Records drawn from a dataset:
──────────────────────────────
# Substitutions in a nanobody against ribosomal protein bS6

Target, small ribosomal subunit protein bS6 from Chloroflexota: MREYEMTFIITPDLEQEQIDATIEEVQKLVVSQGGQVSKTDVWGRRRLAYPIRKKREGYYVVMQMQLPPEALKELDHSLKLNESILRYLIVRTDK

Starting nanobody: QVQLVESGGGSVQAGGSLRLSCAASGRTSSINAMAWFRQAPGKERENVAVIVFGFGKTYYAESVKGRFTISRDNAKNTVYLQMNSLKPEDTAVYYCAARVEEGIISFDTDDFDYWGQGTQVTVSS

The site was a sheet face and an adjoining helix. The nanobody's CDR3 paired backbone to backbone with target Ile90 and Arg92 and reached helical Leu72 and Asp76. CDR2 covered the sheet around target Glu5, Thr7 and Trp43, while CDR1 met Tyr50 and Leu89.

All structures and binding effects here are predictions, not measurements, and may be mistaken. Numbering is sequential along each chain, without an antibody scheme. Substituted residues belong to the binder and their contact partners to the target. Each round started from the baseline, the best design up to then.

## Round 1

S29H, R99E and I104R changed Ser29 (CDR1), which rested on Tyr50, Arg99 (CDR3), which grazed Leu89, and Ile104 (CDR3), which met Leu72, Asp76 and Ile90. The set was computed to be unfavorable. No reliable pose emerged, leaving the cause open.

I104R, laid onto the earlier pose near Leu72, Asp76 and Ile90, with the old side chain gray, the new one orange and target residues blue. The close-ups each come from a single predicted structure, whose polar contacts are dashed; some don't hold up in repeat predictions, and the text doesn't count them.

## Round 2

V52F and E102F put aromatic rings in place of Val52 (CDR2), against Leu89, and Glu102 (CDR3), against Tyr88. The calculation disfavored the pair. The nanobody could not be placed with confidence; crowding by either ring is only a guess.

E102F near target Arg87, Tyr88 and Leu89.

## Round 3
──────────────────────────────
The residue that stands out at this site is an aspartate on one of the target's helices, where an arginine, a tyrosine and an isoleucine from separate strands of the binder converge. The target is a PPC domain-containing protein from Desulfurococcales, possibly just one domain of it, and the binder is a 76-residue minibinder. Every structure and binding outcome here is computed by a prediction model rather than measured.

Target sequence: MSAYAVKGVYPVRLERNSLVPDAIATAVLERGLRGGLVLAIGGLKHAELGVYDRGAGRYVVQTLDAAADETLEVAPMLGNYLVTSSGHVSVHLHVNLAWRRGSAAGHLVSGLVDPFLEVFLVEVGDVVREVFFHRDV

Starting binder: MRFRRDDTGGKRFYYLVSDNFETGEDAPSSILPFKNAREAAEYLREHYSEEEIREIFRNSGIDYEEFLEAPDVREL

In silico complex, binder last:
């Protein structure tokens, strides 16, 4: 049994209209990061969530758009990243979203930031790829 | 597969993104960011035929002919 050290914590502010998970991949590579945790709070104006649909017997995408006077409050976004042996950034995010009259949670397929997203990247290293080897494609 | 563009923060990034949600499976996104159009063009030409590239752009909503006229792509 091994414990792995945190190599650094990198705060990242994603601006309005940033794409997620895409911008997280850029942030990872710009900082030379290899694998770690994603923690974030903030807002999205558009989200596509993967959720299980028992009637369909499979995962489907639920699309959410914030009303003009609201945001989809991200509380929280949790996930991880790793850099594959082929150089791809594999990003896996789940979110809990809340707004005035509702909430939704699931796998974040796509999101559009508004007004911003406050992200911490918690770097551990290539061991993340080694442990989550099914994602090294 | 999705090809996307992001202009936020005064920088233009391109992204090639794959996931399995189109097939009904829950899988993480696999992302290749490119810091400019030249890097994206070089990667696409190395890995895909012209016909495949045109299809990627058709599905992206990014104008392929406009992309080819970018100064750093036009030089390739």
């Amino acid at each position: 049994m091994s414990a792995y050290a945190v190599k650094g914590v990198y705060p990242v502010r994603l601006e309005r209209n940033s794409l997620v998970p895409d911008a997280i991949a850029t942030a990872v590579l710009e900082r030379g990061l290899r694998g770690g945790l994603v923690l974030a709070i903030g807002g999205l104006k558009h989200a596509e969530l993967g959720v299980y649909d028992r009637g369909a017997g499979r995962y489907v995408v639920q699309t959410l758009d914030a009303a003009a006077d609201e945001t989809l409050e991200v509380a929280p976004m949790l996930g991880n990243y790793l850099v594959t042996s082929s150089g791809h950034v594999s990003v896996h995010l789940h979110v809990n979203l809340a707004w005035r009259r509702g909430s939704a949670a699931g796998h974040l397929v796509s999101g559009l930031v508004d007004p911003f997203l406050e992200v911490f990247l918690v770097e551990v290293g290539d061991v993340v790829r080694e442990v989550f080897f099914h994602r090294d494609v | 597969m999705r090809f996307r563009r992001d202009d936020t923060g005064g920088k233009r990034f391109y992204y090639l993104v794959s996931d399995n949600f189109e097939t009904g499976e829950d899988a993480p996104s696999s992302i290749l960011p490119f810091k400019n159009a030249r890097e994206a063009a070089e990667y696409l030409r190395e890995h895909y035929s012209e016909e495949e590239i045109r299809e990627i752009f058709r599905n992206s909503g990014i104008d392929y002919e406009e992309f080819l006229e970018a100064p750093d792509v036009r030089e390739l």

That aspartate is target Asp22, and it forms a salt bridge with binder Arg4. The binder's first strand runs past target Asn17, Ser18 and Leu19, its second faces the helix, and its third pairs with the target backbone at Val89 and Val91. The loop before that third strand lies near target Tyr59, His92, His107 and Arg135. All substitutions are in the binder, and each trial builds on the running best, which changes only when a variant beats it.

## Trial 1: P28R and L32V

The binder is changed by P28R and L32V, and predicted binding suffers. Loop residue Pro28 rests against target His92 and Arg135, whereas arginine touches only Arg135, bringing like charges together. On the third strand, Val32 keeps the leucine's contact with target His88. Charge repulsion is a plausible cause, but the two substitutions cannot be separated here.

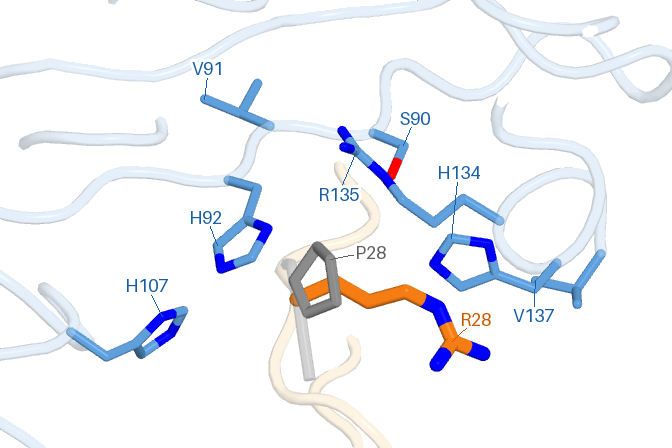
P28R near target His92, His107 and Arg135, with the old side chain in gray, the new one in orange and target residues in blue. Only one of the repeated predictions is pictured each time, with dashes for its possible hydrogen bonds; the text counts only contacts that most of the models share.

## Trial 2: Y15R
──────────────────────────────
## WHAT YOU HAVE TO DO
Lines of the data that include the string "cause" are to be counted; report the total by itself.

## RESULT OF THIS TASK
2